Uses and applications of quantum computing

  • 5 minutes

In this unit, you explore some of the most promising applications of quantum computing.

What problems can quantum computers solve?

A quantum computer isn't a supercomputer that can do everything faster or that can solve every possible problem. A quantum computer expands the set of problems that we can solve efficiently, but there are still problems that are too complex even for a quantum computer to solve.

The following diagram shows the different sets of computational problems according to their complexity. The class of problems that a quantum computer can solve more efficiently than a classical computer are called bounded-error quantum polynomials (BQP) problems. BQP problems are solvable by a quantum computer in polynomial time. Examples of BQP problems include the factoring problem and the search problem.

Diagram of the complexity of the problems, showing the different sets of problems by their complexity.

There's a lot of active research into the kinds of problems that a quantum computer can solve faster than a classical computer, and how much faster. Quantum computers do exceptionally well with problems where we need to calculate a large number of possible combinations.

Quantum simulation

Quantum mechanics is like the underlying operating system of our universe, and describes how the fundamental building blocks of nature behave. Chemical reactions, cellular processes, and material behavior are all quantum mechanical in nature, and often involve interactions between a huge number of quantum particles. Quantum computers have promise to simulate intrinsically quantum mechanical systems, such as molecules, because qubits can be used to represent the natural quantum states in these systems. Examples of quantum systems that we can model include photosynthesis, superconductivity, and complex molecular formations.

Resource estimation

The Azure Quantum Resource Estimator helps you prepare for the future of quantum computing by providing a way to estimate the resources required to run your quantum programs on scaled quantum computers. Resource estimation helps you answer questions such as, what hardware resources do I need? How many physical and logical qubits do I need, and what type of qubit? How long does my program take to run? How do the required resources compare among different qubit technologies?

With resource estimation, you can refine your quantum algorithms and build solutions that take advantage of scaled quantum computers when they become available.

Quantum speedups

Many quantum algorithms have been developed that solve certain problems much faster than classical algorithms. Two well-known examples are Grover's algorithm and Shor's algorithm. Grover's algorithm yields a polynomial speedup, and Shor's algorithm an exponential speedup, over their classical counterparts.

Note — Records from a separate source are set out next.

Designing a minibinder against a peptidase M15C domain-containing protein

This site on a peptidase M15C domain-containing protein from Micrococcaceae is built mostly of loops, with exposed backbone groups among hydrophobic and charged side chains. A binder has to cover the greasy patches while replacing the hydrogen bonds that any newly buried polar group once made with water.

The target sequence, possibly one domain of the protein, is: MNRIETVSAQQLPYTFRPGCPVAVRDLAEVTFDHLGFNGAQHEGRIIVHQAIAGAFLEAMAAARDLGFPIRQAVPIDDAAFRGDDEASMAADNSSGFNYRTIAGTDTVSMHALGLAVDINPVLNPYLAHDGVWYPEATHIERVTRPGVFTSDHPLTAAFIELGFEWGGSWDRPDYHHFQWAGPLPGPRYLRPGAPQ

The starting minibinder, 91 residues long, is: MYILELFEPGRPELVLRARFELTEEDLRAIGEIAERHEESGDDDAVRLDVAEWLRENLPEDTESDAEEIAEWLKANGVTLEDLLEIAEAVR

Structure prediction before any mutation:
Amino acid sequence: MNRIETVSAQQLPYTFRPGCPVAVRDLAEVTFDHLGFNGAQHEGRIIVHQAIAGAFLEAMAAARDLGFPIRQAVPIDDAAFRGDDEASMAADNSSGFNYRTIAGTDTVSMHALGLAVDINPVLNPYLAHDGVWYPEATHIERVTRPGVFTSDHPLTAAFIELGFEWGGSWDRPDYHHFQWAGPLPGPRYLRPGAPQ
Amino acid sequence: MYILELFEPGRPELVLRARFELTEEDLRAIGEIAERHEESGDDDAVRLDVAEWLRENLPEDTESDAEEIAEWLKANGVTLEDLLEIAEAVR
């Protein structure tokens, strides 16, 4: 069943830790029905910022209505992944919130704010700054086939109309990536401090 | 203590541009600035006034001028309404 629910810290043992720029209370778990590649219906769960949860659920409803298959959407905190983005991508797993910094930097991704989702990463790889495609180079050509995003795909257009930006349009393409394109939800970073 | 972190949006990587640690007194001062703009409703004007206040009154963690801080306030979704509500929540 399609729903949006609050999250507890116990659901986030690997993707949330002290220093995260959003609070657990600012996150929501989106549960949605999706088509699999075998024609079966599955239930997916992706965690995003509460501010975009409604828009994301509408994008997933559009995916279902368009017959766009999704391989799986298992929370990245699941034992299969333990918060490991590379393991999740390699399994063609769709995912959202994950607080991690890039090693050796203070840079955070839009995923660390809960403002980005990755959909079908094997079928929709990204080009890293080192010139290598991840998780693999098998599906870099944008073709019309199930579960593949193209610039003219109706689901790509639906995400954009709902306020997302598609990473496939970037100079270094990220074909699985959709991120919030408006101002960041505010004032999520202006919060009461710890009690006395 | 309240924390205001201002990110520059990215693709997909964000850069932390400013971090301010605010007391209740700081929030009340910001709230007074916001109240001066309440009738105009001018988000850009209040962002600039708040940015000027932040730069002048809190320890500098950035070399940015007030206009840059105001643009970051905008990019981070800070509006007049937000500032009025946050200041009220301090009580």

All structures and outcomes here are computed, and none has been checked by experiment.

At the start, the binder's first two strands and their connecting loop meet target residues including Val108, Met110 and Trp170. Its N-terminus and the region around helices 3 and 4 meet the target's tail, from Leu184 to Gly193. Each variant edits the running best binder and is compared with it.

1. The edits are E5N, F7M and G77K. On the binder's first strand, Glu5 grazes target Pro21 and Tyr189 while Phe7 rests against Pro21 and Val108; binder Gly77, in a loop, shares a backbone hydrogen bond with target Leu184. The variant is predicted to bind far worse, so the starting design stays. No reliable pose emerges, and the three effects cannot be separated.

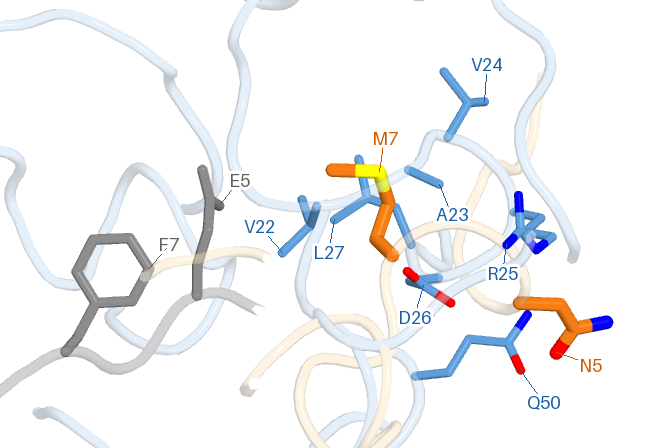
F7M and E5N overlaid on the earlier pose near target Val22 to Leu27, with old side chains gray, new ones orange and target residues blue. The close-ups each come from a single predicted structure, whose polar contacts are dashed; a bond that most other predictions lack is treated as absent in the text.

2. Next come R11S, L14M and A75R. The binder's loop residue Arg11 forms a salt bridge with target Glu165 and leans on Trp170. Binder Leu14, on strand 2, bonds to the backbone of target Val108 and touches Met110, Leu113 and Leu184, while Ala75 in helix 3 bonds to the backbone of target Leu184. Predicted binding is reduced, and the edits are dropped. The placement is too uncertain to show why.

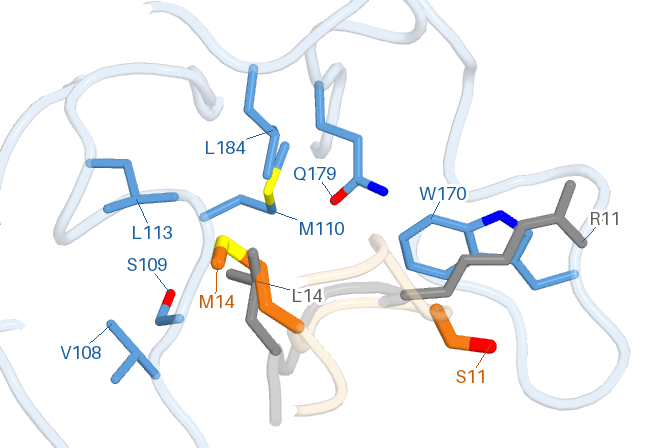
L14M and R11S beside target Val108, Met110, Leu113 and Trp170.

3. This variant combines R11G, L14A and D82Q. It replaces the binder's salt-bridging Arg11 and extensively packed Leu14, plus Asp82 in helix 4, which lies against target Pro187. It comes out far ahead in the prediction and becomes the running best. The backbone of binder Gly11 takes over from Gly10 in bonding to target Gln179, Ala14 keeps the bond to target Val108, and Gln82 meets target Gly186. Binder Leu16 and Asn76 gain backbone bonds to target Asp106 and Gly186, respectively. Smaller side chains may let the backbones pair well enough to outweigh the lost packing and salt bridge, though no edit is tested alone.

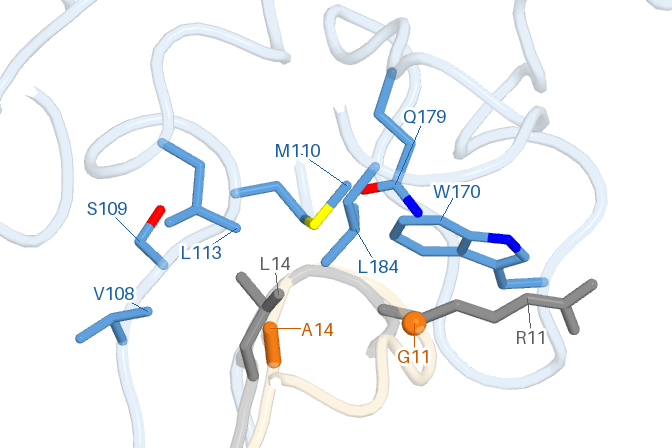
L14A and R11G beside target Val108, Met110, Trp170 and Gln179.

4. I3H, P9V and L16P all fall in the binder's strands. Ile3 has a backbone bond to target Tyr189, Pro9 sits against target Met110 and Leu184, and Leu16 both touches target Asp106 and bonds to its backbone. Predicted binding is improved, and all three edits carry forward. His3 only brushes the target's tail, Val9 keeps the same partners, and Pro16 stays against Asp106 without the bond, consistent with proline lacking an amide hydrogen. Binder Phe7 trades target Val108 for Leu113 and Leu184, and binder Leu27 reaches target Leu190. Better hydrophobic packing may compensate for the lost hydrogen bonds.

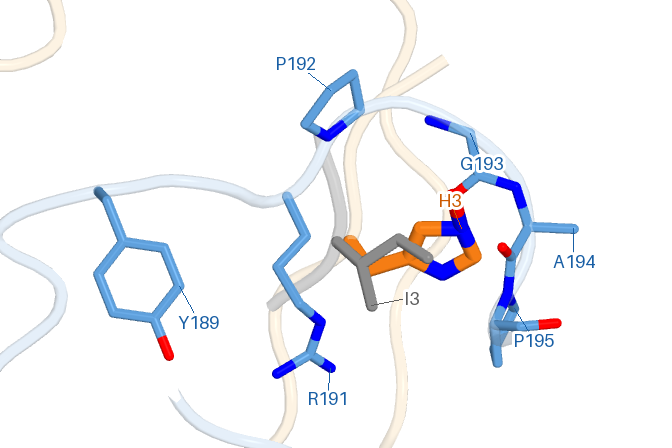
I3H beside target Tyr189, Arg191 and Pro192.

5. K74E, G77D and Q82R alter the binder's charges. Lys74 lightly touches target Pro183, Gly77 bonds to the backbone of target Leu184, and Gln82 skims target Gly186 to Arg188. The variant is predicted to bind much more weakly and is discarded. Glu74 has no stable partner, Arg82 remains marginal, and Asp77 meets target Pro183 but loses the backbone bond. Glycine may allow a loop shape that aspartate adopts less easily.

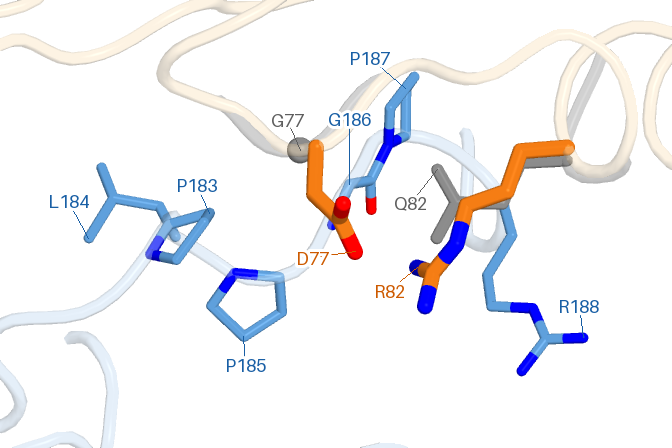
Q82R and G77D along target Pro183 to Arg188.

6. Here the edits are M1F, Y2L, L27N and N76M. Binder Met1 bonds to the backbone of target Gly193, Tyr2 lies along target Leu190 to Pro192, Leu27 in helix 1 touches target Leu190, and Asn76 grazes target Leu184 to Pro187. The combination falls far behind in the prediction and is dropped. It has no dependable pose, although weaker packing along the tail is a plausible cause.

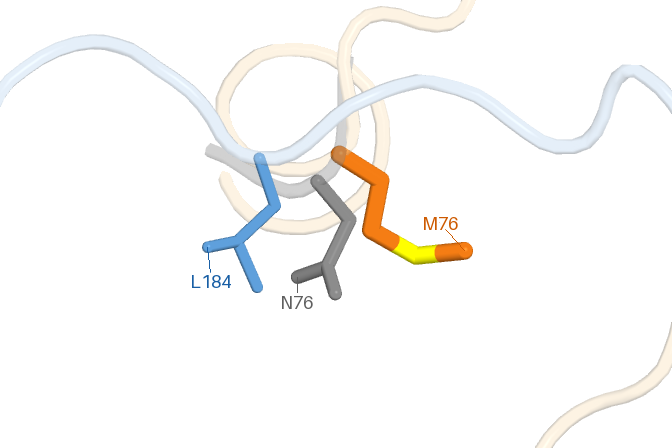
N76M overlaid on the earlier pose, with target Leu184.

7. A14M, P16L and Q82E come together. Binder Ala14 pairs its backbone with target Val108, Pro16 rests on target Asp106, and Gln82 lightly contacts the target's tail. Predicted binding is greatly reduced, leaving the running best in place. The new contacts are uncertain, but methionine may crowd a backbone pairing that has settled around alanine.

A quantum computer that's running Shor's algorithm could break classical cryptographic schemes such as the Rivest–Shamir–Adleman (RSA) scheme, which is widely used in e-commerce for secure data transmission. This scheme relies on the difficulty that classical computers have with factoring large integers into products of large prime numbers.

Grover's algorithm speeds up the solution to unstructured data searches, running the search in fewer steps than classical algorithms can. Indeed, any problem that allows you to check whether a given value is a valid solution (a yes-or-no problem) can be formulated in terms of the search problem.